Collection entries:
:::::
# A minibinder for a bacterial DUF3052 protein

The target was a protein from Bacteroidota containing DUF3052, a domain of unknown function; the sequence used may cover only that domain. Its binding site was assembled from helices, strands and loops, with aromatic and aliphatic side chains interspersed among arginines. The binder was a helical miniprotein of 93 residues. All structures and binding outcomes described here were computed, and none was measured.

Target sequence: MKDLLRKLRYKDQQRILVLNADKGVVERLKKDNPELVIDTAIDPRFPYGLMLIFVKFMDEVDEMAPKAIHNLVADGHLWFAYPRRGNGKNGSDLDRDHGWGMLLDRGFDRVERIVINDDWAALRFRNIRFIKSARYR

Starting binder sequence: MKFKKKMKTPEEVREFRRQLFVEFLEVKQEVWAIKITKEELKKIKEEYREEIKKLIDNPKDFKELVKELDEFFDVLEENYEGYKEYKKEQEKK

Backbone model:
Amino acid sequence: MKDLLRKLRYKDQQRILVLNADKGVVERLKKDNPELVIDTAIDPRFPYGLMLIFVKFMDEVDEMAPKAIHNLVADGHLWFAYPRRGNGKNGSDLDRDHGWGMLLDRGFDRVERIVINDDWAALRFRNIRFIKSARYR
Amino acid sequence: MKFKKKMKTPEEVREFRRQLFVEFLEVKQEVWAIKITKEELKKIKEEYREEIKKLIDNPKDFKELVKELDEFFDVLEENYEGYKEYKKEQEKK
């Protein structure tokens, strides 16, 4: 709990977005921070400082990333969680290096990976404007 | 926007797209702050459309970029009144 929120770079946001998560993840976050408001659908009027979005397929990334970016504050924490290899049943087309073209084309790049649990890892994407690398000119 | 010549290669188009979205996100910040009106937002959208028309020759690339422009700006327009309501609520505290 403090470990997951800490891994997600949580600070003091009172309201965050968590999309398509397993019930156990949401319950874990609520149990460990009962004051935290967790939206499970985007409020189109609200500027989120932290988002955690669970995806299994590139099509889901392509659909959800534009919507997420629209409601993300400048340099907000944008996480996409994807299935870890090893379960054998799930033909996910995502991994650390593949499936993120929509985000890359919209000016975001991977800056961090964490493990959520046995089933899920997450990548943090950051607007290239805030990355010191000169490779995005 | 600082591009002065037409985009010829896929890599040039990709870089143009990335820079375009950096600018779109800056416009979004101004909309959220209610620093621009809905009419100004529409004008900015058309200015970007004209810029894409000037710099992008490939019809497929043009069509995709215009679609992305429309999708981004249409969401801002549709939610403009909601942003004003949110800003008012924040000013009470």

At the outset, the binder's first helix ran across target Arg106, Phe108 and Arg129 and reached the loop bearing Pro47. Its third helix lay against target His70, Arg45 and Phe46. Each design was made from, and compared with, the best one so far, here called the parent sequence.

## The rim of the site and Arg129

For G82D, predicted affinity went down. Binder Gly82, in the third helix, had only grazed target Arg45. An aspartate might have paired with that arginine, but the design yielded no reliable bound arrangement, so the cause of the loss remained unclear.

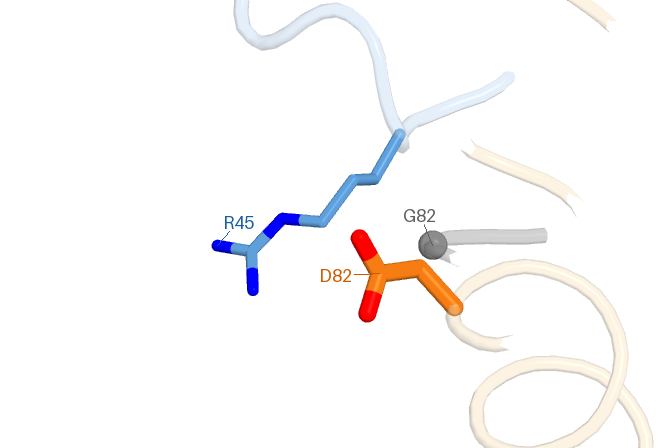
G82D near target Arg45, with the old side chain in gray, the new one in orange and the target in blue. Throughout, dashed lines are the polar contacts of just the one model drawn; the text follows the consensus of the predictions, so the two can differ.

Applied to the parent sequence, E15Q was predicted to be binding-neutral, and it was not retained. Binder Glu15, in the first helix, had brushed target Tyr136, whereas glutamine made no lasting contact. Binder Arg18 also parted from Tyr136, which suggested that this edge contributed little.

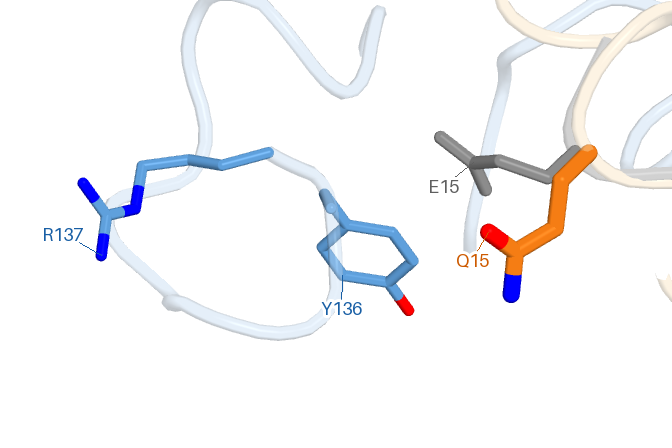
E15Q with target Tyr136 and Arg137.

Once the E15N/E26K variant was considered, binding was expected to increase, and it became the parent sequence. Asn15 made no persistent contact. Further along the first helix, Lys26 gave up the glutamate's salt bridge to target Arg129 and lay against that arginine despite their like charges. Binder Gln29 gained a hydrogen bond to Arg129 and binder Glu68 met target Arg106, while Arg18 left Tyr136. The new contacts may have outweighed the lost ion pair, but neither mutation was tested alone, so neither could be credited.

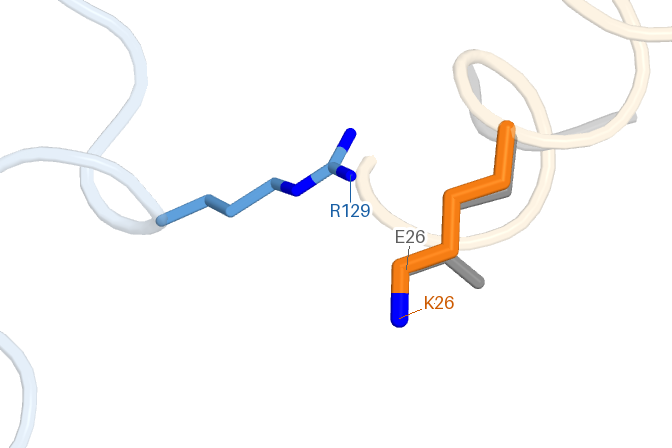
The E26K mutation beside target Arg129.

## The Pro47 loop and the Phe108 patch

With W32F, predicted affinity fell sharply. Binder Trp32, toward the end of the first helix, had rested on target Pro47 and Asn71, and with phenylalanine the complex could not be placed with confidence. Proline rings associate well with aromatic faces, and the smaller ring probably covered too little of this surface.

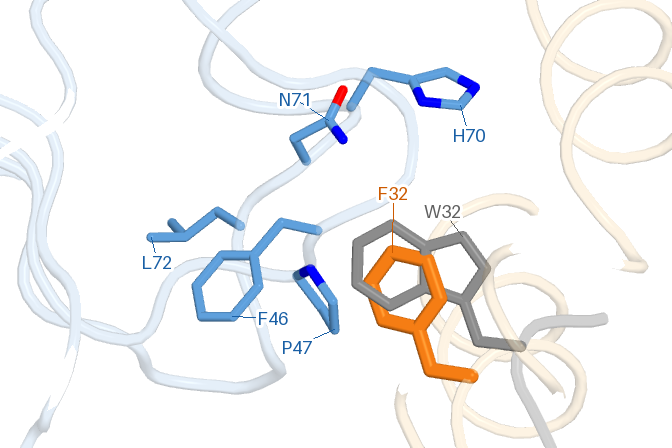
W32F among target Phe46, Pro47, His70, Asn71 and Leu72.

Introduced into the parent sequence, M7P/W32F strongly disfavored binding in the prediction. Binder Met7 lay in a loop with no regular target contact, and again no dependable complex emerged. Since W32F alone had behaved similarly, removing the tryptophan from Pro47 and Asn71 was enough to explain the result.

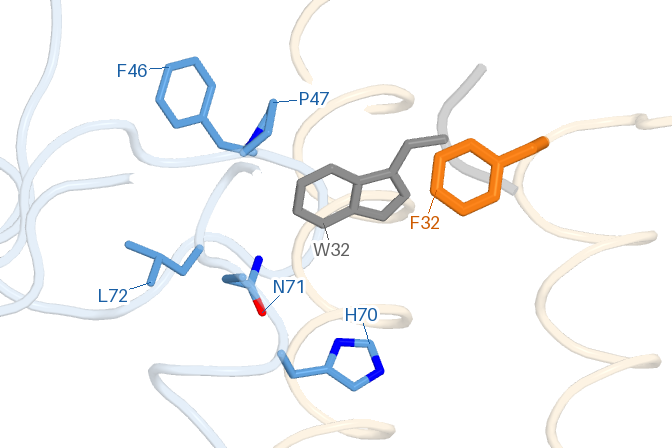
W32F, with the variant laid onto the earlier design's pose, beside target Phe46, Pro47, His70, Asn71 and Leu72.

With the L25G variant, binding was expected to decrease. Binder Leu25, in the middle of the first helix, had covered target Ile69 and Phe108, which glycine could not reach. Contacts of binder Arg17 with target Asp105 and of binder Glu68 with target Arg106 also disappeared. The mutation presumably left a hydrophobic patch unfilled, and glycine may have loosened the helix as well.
:::::
(What this task involves) Copy all the records word for word and keep the pictures out.

(Result of this exercise)
# A minibinder for a bacterial DUF3052 protein

The target was a protein from Bacteroidota containing DUF3052, a domain of unknown function; the sequence used may cover only that domain. Its binding site was assembled from helices, strands and loops, with aromatic and aliphatic side chains interspersed among arginines. The binder was a helical miniprotein of 93 residues. All structures and binding outcomes described here were computed, and none was measured.

Target sequence: MKDLLRKLRYKDQQRILVLNADKGVVERLKKDNPELVIDTAIDPRFPYGLMLIFVKFMDEVDEMAPKAIHNLVADGHLWFAYPRRGNGKNGSDLDRDHGWGMLLDRGFDRVERIVINDDWAALRFRNIRFIKSARYR

Starting binder sequence: MKFKKKMKTPEEVREFRRQLFVEFLEVKQEVWAIKITKEELKKIKEEYREEIKKLIDNPKDFKELVKELDEFFDVLEENYEGYKEYKKEQEKK

Backbone model:
Amino acid sequence: MKDLLRKLRYKDQQRILVLNADKGVVERLKKDNPELVIDTAIDPRFPYGLMLIFVKFMDEVDEMAPKAIHNLVADGHLWFAYPRRGNGKNGSDLDRDHGWGMLLDRGFDRVERIVINDDWAALRFRNIRFIKSARYR
Amino acid sequence: MKFKKKMKTPEEVREFRRQLFVEFLEVKQEVWAIKITKEELKKIKEEYREEIKKLIDNPKDFKELVKELDEFFDVLEENYEGYKEYKKEQEKK
């Protein structure tokens, strides 16, 4: 709990977005921070400082990333969680290096990976404007 | 926007797209702050459309970029009144 929120770079946001998560993840976050408001659908009027979005397929990334970016504050924490290899049943087309073209084309790049649990890892994407690398000119 | 010549290669188009979205996100910040009106937002959208028309020759690339422009700006327009309501609520505290 403090470990997951800490891994997600949580600070003091009172309201965050968590999309398509397993019930156990949401319950874990609520149990460990009962004051935290967790939206499970985007409020189109609200500027989120932290988002955690669970995806299994590139099509889901392509659909959800534009919507997420629209409601993300400048340099907000944008996480996409994807299935870890090893379960054998799930033909996910995502991994650390593949499936993120929509985000890359919209000016975001991977800056961090964490493990959520046995089933899920997450990548943090950051607007290239805030990355010191000169490779995005 | 600082591009002065037409985009010829896929890599040039990709870089143009990335820079375009950096600018779109800056416009979004101004909309959220209610620093621009809905009419100004529409004008900015058309200015970007004209810029894409000037710099992008490939019809497929043009069509995709215009679609992305429309999708981004249409969401801002549709939610403009909601942003004003949110800003008012924040000013009470």

At the outset, the binder's first helix ran across target Arg106, Phe108 and Arg129 and reached the loop bearing Pro47. Its third helix lay against target His70, Arg45 and Phe46. Each design was made from, and compared with, the best one so far, here called the parent sequence.

## The rim of the site and Arg129

For G82D, predicted affinity went down. Binder Gly82, in the third helix, had only grazed target Arg45. An aspartate might have paired with that arginine, but the design yielded no reliable bound arrangement, so the cause of the loss remained unclear.

G82D near target Arg45, with the old side chain in gray, the new one in orange and the target in blue. Throughout, dashed lines are the polar contacts of just the one model drawn; the text follows the consensus of the predictions, so the two can differ.

Applied to the parent sequence, E15Q was predicted to be binding-neutral, and it was not retained. Binder Glu15, in the first helix, had brushed target Tyr136, whereas glutamine made no lasting contact. Binder Arg18 also parted from Tyr136, which suggested that this edge contributed little.

E15Q with target Tyr136 and Arg137.

Once the E15N/E26K variant was considered, binding was expected to increase, and it became the parent sequence. Asn15 made no persistent contact. Further along the first helix, Lys26 gave up the glutamate's salt bridge to target Arg129 and lay against that arginine despite their like charges. Binder Gln29 gained a hydrogen bond to Arg129 and binder Glu68 met target Arg106, while Arg18 left Tyr136. The new contacts may have outweighed the lost ion pair, but neither mutation was tested alone, so neither could be credited.

The E26K mutation beside target Arg129.

## The Pro47 loop and the Phe108 patch

With W32F, predicted affinity fell sharply. Binder Trp32, toward the end of the first helix, had rested on target Pro47 and Asn71, and with phenylalanine the complex could not be placed with confidence. Proline rings associate well with aromatic faces, and the smaller ring probably covered too little of this surface.

W32F among target Phe46, Pro47, His70, Asn71 and Leu72.

Introduced into the parent sequence, M7P/W32F strongly disfavored binding in the prediction. Binder Met7 lay in a loop with no regular target contact, and again no dependable complex emerged. Since W32F alone had behaved similarly, removing the tryptophan from Pro47 and Asn71 was enough to explain the result.

W32F, with the variant laid onto the earlier design's pose, beside target Phe46, Pro47, His70, Asn71 and Leu72.

With the L25G variant, binding was expected to decrease. Binder Leu25, in the middle of the first helix, had covered target Ile69 and Phe108, which glycine could not reach. Contacts of binder Arg17 with target Asp105 and of binder Glu68 with target Arg106 also disappeared. The mutation presumably left a hydrophobic patch unfilled, and glycine may have loosened the helix as well.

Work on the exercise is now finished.